“不是语速快了慢了,就是情绪没跟上,甚至是忘词。我没有当过军人,说话没有那种气势。也不会调动情绪,没有一次配到最后的。”宋其生说。“我们常说笑比哭好,但配音工作里,往往是哭比笑好,因为情绪的转场需要紧跟故事情节,没有准备时间,剧情该哭了,拍电影还能滴眼药水,配音就一定要马上哭出来。”宋其生说。
就像绘画一样,没有经验,只能临摹。宋其生不得其法,只能一句一句地琢磨,和原片做对比。胶片珍贵,多看几次就会有损毁,那就听录音。“这部电影的录音,我听了不下一百遍。”宋其生说。当终于录完全程走出录音棚时,宋其生感觉整个人都快虚脱了。
在随后的39年里,宋其生参加译制配音的电影有530余部,为2000多个角色配音。就这样在200多万字台词、48000多分钟配音时长的磨砺里,当年的小宋也变成了宋老师,越来越专业。
如今的宋其生在录音棚里,剧情到哪儿,情绪就到哪儿,表情动作也到哪儿。一次配到争吵时自责的台词,宋其生也和电影里的角色一样,“啪”给了自己一巴掌。等到结束后摸着火辣发烫的脸颊,才想起来当时是怎么回事。

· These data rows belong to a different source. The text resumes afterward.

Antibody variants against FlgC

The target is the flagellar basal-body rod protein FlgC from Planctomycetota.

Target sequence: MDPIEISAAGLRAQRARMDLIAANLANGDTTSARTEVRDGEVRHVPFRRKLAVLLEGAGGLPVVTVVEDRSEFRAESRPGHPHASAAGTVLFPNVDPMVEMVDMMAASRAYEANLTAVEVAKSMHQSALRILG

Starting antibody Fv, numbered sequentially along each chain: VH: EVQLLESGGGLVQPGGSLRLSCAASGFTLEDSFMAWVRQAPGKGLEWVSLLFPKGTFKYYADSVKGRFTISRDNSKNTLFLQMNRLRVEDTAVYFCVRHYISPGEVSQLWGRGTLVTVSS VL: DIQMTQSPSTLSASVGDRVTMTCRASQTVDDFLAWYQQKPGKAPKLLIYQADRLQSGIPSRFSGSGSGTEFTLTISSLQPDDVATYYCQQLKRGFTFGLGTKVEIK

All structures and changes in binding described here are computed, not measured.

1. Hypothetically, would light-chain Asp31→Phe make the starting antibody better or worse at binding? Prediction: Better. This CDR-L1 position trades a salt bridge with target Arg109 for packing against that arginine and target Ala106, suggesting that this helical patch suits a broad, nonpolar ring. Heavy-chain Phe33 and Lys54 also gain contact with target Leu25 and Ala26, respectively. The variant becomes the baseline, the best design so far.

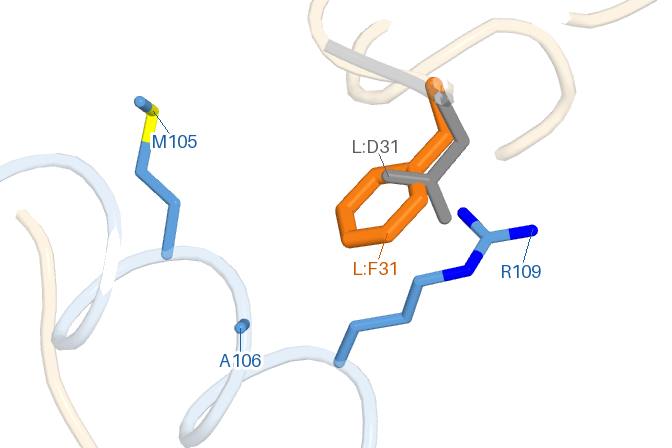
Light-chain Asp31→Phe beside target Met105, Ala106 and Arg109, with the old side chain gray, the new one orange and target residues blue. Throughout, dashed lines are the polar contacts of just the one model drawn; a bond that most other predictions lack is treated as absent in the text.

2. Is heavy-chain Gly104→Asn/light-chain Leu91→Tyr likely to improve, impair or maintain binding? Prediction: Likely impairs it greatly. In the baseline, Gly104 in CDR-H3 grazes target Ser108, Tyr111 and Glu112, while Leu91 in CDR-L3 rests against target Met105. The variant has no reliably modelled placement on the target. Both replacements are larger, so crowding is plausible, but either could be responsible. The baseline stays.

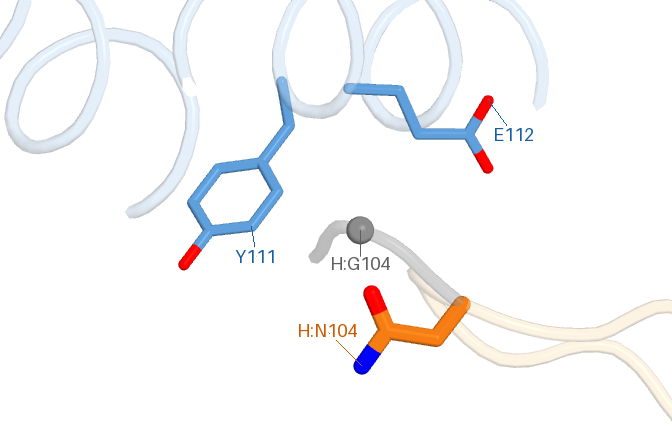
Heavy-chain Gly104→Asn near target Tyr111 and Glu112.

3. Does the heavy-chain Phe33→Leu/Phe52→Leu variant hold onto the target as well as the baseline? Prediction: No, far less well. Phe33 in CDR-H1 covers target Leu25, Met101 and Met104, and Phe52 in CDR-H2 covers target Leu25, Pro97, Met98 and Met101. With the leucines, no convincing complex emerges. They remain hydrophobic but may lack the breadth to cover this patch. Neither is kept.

“‘配音演员’这个词,‘配音’只是工作,后面的‘演员’才能证明你做得好。”宋其生说。
“最难的时候,我们连办公场所都没了”
译制中心在一栋老旧楼房的顶楼,木地板吱呀作响,桌椅板櫈也被磨得锃亮,室内装饰停留在十几年前,录音剪辑设备却是崭新的。“我们的经费主要都用在了设备上,这几套最新的设备加起来200多万,比这层楼都贵。”公司总经理杨艺林自信地说。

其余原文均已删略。